··· Material shown ···
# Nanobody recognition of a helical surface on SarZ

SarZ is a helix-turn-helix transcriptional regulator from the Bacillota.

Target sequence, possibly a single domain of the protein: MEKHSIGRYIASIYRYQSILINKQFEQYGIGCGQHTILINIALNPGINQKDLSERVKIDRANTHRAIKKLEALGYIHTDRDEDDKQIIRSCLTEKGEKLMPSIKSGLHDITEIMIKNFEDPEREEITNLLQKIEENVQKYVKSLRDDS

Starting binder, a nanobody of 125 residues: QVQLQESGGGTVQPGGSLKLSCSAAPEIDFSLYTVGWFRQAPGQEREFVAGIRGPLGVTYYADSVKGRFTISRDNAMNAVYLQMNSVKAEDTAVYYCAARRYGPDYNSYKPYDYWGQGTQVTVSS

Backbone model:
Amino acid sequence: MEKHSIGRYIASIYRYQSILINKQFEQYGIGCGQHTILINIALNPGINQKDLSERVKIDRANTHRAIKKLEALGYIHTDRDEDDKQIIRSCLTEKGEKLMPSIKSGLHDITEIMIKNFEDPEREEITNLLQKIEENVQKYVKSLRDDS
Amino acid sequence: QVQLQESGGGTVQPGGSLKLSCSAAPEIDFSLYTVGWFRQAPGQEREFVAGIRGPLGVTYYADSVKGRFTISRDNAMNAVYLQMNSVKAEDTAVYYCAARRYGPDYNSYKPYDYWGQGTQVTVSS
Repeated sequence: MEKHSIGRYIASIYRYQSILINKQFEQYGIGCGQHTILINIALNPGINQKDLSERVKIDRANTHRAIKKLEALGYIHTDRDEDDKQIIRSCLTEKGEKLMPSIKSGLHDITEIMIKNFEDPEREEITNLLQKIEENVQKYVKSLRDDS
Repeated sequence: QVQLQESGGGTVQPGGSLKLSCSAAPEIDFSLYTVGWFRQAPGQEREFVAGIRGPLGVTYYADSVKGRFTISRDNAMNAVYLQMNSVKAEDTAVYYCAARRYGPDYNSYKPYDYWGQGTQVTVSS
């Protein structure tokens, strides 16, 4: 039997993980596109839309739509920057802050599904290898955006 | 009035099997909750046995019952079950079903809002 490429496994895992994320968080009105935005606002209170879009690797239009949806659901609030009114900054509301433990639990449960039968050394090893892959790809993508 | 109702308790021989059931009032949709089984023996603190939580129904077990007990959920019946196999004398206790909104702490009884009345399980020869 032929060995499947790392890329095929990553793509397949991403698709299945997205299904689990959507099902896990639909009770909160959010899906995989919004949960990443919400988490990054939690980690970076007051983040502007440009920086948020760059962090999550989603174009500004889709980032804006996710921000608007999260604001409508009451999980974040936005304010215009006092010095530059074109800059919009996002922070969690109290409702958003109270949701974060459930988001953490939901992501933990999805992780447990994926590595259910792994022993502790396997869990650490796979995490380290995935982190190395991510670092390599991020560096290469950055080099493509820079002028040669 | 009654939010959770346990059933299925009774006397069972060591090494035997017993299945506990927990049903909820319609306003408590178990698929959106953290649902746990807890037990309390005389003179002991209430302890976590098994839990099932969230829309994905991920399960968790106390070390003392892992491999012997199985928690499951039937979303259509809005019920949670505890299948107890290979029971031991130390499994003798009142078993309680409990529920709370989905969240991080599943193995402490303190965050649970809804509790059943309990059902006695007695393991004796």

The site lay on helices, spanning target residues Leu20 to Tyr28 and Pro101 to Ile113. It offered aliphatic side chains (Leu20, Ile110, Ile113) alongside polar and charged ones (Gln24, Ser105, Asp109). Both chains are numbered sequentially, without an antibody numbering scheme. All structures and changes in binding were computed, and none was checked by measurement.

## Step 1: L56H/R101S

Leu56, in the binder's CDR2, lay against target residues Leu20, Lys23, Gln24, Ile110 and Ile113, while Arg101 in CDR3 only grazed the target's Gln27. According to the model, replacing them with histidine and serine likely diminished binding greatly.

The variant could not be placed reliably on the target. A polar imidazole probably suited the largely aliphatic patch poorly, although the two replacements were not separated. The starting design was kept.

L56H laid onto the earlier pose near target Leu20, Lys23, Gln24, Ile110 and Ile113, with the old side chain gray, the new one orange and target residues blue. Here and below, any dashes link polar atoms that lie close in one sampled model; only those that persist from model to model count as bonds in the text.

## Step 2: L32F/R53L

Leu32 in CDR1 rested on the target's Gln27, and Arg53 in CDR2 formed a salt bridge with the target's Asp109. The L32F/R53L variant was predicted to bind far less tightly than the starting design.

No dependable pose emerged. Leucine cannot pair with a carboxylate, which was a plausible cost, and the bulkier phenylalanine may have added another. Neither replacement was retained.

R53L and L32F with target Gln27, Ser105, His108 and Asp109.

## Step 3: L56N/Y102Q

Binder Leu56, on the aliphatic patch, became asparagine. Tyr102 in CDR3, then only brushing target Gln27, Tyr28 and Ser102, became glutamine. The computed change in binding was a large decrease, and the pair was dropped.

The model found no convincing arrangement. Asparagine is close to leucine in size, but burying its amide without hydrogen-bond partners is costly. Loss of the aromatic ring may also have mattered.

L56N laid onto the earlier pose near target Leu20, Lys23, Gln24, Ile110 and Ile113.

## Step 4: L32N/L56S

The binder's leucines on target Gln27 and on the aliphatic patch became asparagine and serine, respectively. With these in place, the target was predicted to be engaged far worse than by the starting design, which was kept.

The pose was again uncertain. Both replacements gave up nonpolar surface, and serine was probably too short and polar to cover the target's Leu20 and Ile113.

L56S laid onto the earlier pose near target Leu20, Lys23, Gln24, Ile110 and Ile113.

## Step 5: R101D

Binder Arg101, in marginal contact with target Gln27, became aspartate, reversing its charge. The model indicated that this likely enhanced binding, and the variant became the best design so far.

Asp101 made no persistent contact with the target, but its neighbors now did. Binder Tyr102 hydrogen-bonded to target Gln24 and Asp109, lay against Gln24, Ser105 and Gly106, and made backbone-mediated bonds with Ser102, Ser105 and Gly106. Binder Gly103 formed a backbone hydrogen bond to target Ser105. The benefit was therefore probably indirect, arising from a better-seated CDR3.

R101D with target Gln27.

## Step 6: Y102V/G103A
···
• What is expected: Extract, from the listing above, every line where the string "that" occurs.

• Your solution:
L56H laid onto the earlier pose near target Leu20, Lys23, Gln24, Ile110 and Ile113, with the old side chain gray, the new one orange and target residues blue. Here and below, any dashes link polar atoms that lie close in one sampled model; only those that persist from model to model count as bonds in the text.
Binder Arg101, in marginal contact with target Gln27, became aspartate, reversing its charge. The model indicated that this likely enhanced binding, and the variant became the best design so far.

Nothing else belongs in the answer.